▶ **DESCRIPTION OF THE TASK**
Under this line are the records; write out word for word the part that begins at the line containing "Q: The target" and ends at the line containing "16, 4: 499994706050900053599903499993799941999905999970629910", and no more.

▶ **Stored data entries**

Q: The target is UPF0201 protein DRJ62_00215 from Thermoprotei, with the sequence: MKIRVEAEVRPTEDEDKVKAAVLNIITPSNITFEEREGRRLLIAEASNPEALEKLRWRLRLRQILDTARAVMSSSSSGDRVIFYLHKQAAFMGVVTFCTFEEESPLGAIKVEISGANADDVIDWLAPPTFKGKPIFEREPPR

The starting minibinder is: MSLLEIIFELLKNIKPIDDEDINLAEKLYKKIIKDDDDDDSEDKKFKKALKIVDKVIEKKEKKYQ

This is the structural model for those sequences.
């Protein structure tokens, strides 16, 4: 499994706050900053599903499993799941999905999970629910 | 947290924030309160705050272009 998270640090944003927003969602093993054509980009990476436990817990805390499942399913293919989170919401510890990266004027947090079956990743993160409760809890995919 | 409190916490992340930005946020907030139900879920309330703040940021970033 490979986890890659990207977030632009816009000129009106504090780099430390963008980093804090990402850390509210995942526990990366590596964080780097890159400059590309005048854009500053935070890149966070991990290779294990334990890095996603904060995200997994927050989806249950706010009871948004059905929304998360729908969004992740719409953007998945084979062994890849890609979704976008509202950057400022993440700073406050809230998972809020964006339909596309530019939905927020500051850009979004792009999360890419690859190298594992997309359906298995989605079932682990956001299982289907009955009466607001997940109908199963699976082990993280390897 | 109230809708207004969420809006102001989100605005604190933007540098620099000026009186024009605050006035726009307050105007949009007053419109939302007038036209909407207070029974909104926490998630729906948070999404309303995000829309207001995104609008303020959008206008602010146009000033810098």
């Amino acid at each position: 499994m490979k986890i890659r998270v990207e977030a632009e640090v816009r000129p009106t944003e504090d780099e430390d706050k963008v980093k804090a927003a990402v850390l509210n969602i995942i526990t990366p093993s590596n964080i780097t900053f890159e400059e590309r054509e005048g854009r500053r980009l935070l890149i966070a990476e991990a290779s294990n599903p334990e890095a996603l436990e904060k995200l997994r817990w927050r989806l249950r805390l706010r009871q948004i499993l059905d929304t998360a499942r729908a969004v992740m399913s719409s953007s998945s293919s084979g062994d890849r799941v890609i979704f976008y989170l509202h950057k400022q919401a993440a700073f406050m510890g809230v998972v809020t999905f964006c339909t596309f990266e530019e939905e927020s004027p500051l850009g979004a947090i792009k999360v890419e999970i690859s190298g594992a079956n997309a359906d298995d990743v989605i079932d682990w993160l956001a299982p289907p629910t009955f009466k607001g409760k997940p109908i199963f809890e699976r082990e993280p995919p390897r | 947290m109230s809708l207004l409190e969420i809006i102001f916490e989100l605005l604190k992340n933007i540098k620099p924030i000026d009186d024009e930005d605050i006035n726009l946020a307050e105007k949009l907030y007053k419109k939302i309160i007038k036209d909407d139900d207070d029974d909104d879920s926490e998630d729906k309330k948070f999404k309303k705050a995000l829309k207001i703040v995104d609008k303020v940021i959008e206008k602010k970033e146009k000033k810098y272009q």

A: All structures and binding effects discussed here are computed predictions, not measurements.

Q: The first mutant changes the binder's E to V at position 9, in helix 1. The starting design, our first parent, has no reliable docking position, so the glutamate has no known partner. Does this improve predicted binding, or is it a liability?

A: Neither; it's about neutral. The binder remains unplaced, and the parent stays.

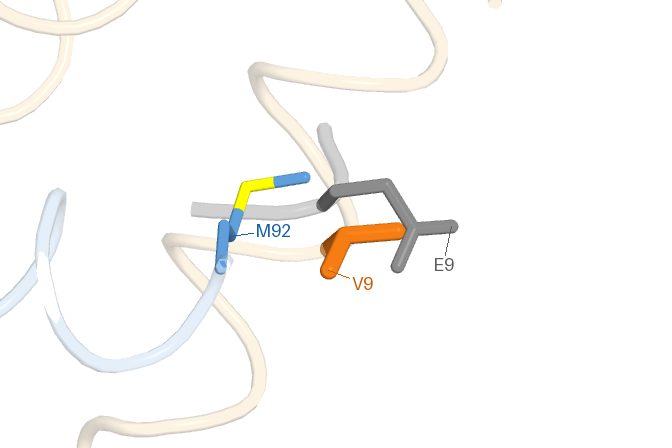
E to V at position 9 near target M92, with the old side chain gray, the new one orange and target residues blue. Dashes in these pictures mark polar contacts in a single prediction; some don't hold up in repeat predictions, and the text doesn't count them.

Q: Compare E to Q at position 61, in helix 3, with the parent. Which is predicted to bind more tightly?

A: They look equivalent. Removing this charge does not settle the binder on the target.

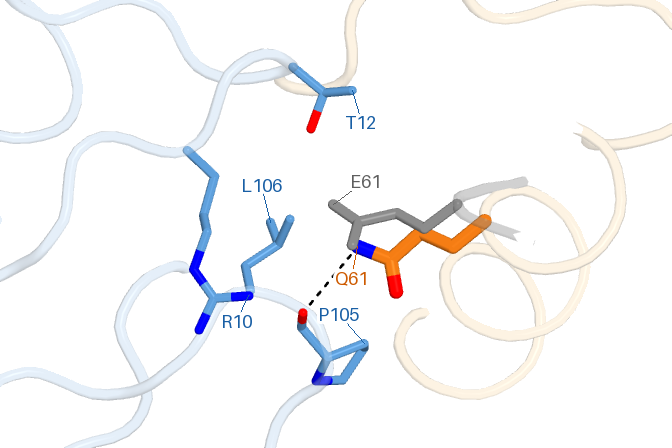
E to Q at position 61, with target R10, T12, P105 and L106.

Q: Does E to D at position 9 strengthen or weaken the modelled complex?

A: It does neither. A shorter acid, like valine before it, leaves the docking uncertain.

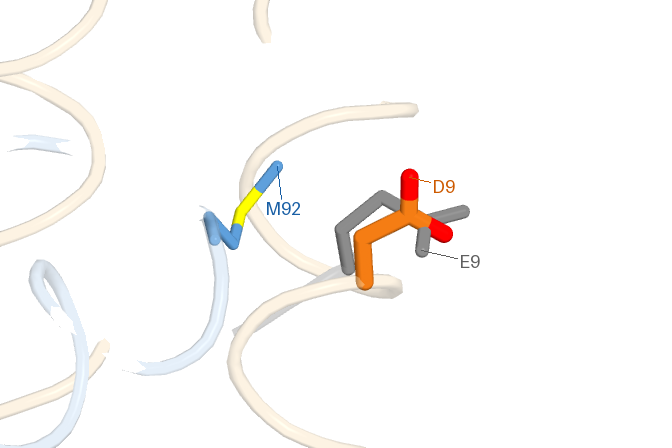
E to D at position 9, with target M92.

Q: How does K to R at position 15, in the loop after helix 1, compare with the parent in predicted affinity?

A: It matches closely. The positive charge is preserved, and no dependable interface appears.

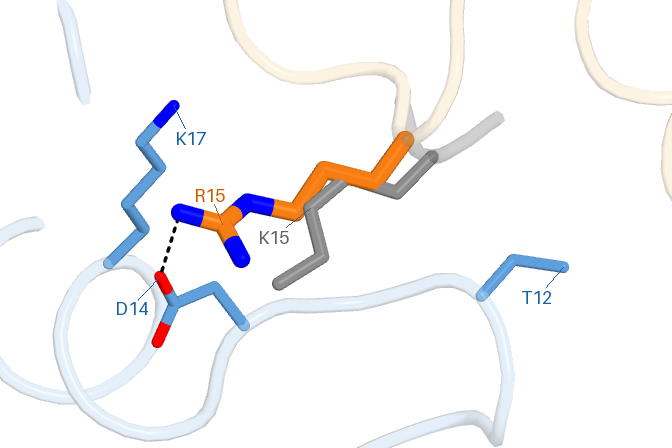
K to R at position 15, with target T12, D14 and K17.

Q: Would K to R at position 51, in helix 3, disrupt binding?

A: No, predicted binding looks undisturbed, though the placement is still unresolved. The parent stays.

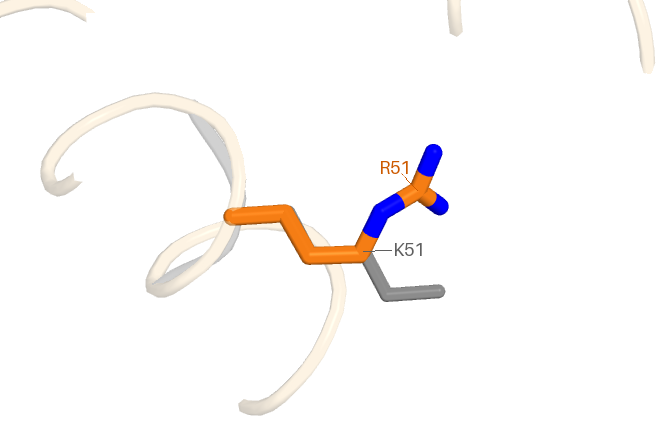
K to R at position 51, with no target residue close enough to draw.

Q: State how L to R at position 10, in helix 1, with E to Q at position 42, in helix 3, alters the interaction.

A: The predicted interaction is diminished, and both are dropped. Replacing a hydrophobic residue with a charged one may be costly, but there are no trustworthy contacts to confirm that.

...

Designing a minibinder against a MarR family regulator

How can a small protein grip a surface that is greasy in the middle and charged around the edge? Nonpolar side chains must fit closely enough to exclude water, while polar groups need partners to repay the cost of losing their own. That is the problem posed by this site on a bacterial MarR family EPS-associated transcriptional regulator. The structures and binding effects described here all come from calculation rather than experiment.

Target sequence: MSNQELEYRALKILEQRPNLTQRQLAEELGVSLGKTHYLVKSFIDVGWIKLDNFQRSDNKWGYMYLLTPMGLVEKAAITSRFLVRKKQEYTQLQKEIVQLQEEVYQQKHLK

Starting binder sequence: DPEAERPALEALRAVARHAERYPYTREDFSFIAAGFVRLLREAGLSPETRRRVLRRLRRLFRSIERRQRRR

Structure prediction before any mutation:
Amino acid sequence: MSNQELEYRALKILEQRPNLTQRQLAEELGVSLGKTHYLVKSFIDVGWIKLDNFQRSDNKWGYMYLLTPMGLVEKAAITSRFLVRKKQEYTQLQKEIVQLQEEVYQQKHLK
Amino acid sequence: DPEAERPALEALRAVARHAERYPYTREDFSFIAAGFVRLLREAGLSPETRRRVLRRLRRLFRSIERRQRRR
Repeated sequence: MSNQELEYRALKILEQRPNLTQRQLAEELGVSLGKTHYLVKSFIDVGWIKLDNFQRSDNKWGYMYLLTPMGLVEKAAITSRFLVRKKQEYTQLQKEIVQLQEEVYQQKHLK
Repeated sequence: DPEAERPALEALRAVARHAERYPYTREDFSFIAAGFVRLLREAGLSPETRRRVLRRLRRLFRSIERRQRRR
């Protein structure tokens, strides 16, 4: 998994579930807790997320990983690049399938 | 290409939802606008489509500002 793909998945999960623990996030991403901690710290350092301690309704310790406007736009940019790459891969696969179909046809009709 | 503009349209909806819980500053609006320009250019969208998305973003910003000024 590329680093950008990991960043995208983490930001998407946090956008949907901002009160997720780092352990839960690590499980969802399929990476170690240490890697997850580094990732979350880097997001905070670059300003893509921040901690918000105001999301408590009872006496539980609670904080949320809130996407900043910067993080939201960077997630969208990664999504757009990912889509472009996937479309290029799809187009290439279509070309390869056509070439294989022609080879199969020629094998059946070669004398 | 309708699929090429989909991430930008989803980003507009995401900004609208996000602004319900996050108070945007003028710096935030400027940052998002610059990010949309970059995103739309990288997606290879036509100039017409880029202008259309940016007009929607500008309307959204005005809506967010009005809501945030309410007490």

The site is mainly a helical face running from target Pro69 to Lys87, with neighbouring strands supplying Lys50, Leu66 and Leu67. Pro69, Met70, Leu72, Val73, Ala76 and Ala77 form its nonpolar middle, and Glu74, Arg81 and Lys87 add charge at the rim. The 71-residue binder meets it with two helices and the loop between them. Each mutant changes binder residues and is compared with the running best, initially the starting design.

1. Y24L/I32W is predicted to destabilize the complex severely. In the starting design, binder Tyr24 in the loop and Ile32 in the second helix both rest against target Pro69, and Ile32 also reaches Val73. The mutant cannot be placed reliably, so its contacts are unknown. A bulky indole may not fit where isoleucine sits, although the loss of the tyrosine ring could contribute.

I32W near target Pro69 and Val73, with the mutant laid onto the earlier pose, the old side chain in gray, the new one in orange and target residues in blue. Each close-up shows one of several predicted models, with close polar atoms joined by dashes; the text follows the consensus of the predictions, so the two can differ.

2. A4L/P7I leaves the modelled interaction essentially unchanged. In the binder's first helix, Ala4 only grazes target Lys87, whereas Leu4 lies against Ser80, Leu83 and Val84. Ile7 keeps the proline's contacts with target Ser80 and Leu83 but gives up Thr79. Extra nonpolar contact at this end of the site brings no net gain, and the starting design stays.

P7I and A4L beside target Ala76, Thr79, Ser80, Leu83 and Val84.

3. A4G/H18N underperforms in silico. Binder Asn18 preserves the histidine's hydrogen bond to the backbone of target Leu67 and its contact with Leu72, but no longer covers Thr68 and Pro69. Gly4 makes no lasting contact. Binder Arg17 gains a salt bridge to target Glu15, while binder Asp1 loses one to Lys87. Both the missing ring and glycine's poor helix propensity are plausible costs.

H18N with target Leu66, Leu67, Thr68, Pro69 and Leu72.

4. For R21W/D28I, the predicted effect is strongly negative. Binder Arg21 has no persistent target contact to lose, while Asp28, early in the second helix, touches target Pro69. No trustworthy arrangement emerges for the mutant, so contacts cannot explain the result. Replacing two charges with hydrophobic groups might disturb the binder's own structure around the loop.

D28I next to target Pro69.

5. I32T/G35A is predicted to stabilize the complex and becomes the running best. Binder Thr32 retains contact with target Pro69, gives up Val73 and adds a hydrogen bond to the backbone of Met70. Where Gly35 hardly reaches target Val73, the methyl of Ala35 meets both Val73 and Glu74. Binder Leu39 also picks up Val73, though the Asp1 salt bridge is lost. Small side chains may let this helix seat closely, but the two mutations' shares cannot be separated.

▶ **ANSWER TO THE PROBLEM**
Q: The target is UPF0201 protein DRJ62_00215 from Thermoprotei, with the sequence: MKIRVEAEVRPTEDEDKVKAAVLNIITPSNITFEEREGRRLLIAEASNPEALEKLRWRLRLRQILDTARAVMSSSSSGDRVIFYLHKQAAFMGVVTFCTFEEESPLGAIKVEISGANADDVIDWLAPPTFKGKPIFEREPPR

The starting minibinder is: MSLLEIIFELLKNIKPIDDEDINLAEKLYKKIIKDDDDDDSEDKKFKKALKIVDKVIEKKEKKYQ

This is the structural model for those sequences.
């Protein structure tokens, strides 16, 4: 499994706050900053599903499993799941999905999970629910 | 947290924030309160705050272009 998270640090944003927003969602093993054509980009990476436990817990805390499942399913293919989170919401510890990266004027947090079956990743993160409760809890995919 | 409190916490992340930005946020907030139900879920309330703040940021970033 490979986890890659990207977030632009816009000129009106504090780099430390963008980093804090990402850390509210995942526990990366590596964080780097890159400059590309005048854009500053935070890149966070991990290779294990334990890095996603904060995200997994927050989806249950706010009871948004059905929304998360729908969004992740719409953007998945084979062994890849890609979704976008509202950057400022993440700073406050809230998972809020964006339909596309530019939905927020500051850009979004792009999360890419690859190298594992997309359906298995989605079932682990956001299982289907009955009466607001997940109908199963699976082990993280390897 | 109230809708207004969420809006102001989100605005604190933007540098620099000026009186024009605050006035726009307050105007949009007053419109939302007038036209909407207070029974909104926490998630729906948070999404309303995000829309207001995104609008303020959008206008602010146009000033810098």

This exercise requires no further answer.